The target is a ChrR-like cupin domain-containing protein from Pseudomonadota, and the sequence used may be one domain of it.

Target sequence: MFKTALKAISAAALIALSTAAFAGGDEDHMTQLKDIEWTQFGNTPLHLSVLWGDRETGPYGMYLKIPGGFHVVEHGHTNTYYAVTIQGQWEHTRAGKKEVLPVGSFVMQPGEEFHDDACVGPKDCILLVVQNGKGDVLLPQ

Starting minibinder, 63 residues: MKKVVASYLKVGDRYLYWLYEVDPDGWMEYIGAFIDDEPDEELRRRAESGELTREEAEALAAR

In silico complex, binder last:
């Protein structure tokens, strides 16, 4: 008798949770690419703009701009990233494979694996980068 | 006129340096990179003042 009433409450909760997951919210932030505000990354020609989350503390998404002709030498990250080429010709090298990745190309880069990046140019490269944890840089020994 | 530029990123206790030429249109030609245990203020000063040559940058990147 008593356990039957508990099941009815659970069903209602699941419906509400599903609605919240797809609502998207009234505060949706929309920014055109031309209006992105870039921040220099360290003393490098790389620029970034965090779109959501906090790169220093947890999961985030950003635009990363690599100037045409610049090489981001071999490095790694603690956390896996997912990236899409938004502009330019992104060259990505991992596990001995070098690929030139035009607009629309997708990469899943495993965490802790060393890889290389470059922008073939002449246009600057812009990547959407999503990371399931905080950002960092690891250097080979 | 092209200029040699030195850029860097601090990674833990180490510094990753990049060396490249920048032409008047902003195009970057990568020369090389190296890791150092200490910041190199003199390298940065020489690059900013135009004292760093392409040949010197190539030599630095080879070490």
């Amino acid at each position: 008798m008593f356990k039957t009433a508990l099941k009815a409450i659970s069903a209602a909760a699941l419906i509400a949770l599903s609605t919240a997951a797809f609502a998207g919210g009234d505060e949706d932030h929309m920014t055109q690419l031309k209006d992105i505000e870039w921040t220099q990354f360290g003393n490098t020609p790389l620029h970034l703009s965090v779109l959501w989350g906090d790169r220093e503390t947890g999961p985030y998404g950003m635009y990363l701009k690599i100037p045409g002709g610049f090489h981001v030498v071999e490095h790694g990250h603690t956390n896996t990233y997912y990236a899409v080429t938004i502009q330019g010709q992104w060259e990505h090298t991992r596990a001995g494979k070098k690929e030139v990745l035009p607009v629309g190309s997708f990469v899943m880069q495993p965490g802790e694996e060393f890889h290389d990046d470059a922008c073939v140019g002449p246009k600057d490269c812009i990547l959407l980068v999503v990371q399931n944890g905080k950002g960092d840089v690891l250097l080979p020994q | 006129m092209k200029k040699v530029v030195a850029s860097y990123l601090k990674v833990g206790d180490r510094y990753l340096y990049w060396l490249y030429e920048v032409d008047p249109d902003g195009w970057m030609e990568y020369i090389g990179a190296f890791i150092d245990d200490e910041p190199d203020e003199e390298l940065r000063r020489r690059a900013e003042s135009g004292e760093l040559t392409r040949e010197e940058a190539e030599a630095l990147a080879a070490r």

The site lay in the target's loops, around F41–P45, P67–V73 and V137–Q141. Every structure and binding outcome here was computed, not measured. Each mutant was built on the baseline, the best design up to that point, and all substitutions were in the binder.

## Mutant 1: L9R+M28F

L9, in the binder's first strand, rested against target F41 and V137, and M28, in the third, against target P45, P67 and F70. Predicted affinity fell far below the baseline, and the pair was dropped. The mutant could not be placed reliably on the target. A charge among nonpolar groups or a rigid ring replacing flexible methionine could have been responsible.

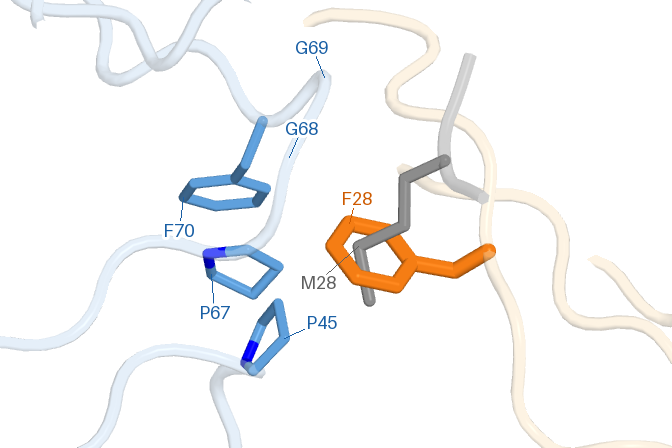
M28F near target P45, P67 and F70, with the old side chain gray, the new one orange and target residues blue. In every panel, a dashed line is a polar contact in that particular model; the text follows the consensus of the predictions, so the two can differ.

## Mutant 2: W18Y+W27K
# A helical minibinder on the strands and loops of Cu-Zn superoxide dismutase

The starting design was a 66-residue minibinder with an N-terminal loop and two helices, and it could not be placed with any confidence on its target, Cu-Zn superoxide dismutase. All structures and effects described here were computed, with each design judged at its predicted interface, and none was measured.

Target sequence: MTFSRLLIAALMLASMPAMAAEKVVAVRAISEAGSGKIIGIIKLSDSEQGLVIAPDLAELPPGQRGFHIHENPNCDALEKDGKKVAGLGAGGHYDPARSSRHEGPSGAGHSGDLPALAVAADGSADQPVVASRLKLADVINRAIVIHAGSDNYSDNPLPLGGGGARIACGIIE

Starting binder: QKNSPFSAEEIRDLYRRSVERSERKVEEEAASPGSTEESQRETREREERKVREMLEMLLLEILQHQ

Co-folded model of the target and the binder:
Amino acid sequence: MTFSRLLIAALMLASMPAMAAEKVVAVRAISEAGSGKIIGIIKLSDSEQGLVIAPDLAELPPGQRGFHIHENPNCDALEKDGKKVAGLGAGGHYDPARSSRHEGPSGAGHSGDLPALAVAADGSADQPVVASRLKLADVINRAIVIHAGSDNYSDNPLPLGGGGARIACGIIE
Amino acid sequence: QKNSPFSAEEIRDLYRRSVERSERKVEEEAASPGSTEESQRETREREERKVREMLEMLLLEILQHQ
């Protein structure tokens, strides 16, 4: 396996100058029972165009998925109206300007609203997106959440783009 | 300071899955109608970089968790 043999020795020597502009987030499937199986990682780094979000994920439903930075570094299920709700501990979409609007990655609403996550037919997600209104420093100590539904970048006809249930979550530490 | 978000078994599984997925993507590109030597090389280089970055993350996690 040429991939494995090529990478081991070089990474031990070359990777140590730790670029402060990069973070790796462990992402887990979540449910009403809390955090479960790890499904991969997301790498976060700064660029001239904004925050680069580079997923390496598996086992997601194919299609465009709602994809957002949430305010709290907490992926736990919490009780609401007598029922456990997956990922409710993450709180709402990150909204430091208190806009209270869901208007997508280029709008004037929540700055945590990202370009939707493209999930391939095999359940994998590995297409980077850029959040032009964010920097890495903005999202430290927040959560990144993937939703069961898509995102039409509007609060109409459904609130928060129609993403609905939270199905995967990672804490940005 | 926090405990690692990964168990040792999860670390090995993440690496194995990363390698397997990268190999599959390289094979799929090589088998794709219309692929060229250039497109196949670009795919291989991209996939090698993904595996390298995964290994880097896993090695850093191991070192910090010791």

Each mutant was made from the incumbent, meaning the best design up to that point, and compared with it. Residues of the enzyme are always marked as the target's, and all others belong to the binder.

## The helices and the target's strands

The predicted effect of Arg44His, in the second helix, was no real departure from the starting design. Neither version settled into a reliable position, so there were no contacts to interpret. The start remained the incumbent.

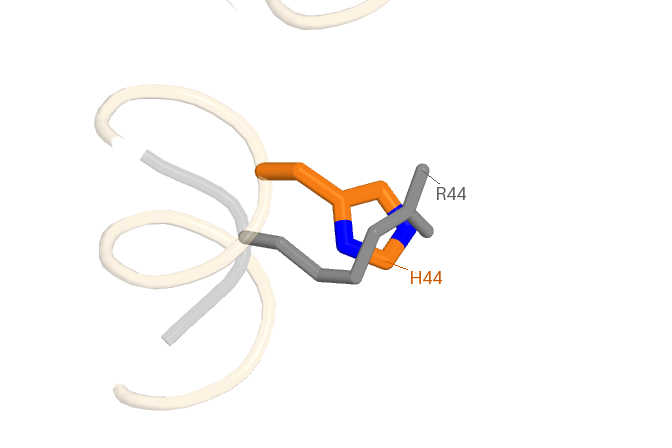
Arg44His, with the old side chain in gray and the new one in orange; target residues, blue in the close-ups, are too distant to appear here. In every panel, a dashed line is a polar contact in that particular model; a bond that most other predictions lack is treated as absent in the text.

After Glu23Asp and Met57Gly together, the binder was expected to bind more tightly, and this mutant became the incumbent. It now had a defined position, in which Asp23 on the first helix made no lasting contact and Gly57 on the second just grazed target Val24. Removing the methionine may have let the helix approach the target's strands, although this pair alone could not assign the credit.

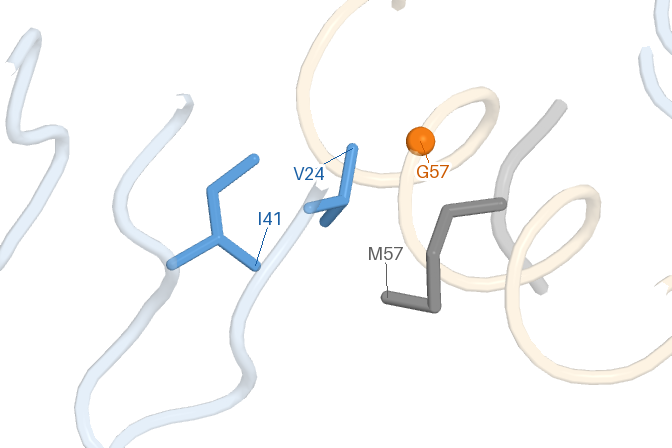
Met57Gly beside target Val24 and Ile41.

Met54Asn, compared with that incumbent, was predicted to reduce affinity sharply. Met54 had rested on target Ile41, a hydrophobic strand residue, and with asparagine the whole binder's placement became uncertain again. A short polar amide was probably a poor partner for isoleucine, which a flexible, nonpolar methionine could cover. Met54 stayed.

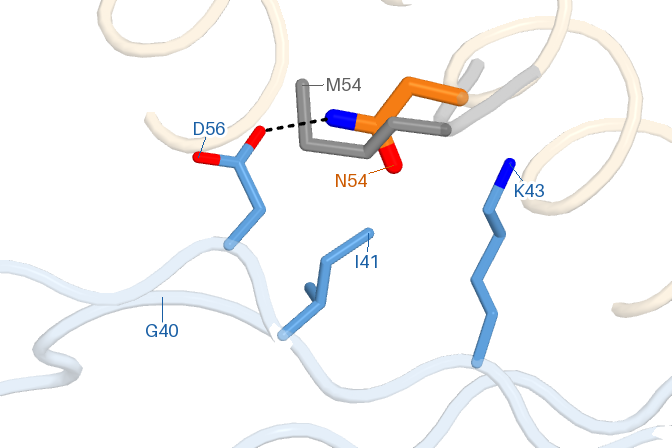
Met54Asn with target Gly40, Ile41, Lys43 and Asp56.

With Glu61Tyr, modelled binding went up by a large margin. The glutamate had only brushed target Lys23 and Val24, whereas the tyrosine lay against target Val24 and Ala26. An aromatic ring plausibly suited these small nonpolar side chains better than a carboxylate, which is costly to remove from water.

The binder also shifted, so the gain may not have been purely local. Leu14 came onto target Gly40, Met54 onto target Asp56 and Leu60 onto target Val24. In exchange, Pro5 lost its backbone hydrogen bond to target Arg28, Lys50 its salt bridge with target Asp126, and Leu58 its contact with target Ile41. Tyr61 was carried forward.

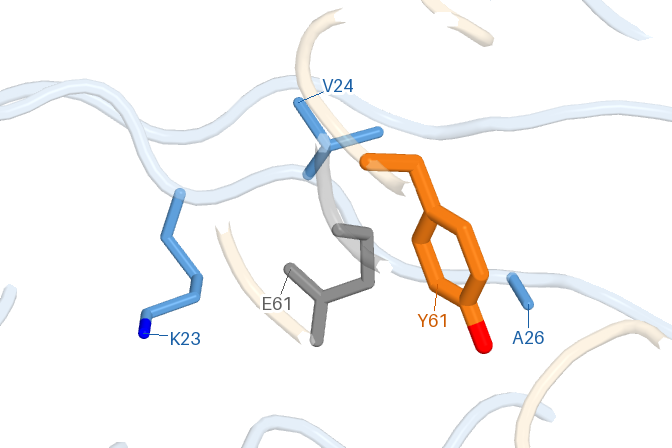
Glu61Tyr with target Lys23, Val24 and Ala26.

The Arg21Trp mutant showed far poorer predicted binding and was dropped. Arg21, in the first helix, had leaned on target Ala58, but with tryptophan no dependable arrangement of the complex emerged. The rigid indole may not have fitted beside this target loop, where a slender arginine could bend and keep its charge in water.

....

TASK DESCRIPTION: Go through the records. Copy each line where "text" appears.

SOLUTION FOR THIS TASK:
M28F near target P45, P67 and F70, with the old side chain gray, the new one orange and target residues blue. In every panel, a dashed line is a polar contact in that particular model; the text follows the consensus of the predictions, so the two can differ.
Arg44His, with the old side chain in gray and the new one in orange; target residues, blue in the close-ups, are too distant to appear here. In every panel, a dashed line is a polar contact in that particular model; a bond that most other predictions lack is treated as absent in the text.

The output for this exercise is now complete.